--- What is being asked ---
Each line of the listing that includes "could" should be reported.
──────── Source data
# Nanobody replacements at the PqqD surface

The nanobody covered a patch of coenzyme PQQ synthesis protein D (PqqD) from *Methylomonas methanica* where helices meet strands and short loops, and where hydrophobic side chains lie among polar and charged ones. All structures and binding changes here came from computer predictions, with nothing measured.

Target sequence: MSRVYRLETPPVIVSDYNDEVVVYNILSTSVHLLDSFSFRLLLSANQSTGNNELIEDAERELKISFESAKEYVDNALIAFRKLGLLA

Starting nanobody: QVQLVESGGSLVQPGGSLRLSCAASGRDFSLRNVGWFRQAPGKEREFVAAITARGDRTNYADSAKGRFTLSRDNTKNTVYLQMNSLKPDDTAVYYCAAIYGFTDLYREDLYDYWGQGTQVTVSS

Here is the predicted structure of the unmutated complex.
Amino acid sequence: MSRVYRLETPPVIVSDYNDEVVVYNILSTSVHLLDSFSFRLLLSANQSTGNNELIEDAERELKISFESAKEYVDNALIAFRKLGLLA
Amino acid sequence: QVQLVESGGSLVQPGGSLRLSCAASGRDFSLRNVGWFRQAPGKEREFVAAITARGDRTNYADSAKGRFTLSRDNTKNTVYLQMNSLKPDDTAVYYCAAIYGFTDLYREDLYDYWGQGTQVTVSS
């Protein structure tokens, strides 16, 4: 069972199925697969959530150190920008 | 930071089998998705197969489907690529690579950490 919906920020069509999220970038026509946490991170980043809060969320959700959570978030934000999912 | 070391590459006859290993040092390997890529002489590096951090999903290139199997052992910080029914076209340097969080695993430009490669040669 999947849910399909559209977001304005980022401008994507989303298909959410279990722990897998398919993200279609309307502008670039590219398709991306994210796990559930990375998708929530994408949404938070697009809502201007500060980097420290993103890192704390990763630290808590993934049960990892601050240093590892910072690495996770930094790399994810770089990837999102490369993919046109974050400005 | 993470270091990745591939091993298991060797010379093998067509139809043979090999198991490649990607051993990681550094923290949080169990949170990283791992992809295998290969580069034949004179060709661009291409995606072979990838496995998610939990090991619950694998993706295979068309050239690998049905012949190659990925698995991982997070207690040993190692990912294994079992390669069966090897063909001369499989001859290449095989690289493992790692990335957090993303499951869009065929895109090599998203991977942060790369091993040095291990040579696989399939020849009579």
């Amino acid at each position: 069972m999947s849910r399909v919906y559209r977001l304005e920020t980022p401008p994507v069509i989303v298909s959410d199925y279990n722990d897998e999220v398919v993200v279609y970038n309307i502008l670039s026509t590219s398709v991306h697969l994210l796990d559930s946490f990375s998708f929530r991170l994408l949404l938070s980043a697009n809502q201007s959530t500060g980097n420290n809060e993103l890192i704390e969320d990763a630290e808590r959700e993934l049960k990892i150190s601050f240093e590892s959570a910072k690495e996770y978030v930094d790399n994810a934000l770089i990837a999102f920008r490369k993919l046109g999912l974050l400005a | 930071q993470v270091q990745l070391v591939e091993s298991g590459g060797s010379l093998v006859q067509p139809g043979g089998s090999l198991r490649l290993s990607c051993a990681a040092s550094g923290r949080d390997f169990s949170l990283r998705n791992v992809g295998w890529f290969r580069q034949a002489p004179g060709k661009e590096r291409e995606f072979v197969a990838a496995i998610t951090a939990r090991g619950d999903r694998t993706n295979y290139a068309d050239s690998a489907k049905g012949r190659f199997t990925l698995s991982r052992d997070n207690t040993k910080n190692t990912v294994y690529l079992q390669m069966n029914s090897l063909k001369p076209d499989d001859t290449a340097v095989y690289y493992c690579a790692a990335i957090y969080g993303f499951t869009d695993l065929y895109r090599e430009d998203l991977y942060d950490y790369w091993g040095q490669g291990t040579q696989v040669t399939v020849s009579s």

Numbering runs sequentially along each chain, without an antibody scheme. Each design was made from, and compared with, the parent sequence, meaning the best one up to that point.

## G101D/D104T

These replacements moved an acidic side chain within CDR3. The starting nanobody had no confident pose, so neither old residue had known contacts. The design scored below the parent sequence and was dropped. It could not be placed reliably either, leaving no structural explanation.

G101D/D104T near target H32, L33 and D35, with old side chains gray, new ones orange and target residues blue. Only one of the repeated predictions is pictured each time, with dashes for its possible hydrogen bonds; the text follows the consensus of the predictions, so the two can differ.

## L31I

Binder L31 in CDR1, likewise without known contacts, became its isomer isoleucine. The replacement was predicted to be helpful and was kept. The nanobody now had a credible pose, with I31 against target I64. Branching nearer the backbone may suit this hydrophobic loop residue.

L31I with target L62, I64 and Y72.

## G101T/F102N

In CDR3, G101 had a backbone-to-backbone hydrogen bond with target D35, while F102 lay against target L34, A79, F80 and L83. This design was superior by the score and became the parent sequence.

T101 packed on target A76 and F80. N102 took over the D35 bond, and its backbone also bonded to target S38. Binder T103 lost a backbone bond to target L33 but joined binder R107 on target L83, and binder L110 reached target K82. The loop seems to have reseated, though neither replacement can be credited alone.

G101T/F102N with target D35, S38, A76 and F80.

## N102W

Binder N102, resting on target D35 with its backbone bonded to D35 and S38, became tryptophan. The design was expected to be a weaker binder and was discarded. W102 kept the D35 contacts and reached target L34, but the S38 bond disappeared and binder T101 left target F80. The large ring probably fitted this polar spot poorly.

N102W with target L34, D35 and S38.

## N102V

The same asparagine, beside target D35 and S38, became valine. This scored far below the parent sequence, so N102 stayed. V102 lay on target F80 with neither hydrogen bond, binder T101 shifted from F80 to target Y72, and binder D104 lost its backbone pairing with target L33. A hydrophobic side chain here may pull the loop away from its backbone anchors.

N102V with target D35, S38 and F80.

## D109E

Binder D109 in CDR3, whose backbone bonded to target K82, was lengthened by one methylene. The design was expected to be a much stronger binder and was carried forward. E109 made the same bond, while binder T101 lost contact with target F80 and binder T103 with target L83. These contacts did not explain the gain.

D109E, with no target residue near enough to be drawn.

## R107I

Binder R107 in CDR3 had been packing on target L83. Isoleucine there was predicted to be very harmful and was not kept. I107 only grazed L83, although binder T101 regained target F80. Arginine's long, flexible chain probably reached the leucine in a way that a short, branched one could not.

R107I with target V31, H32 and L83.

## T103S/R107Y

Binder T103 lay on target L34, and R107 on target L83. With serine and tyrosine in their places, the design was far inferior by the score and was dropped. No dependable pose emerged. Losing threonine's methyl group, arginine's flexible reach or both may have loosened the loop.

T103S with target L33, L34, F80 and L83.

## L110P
────────────────
--- Result ---
These replacements moved an acidic side chain within CDR3. The starting nanobody had no confident pose, so neither old residue had known contacts. The design scored below the parent sequence and was dropped. It could not be placed reliably either, leaving no structural explanation.
Binder R107 in CDR3 had been packing on target L83. Isoleucine there was predicted to be very harmful and was not kept. I107 only grazed L83, although binder T101 regained target F80. Arginine's long, flexible chain probably reached the leucine in a way that a short, branched one could not.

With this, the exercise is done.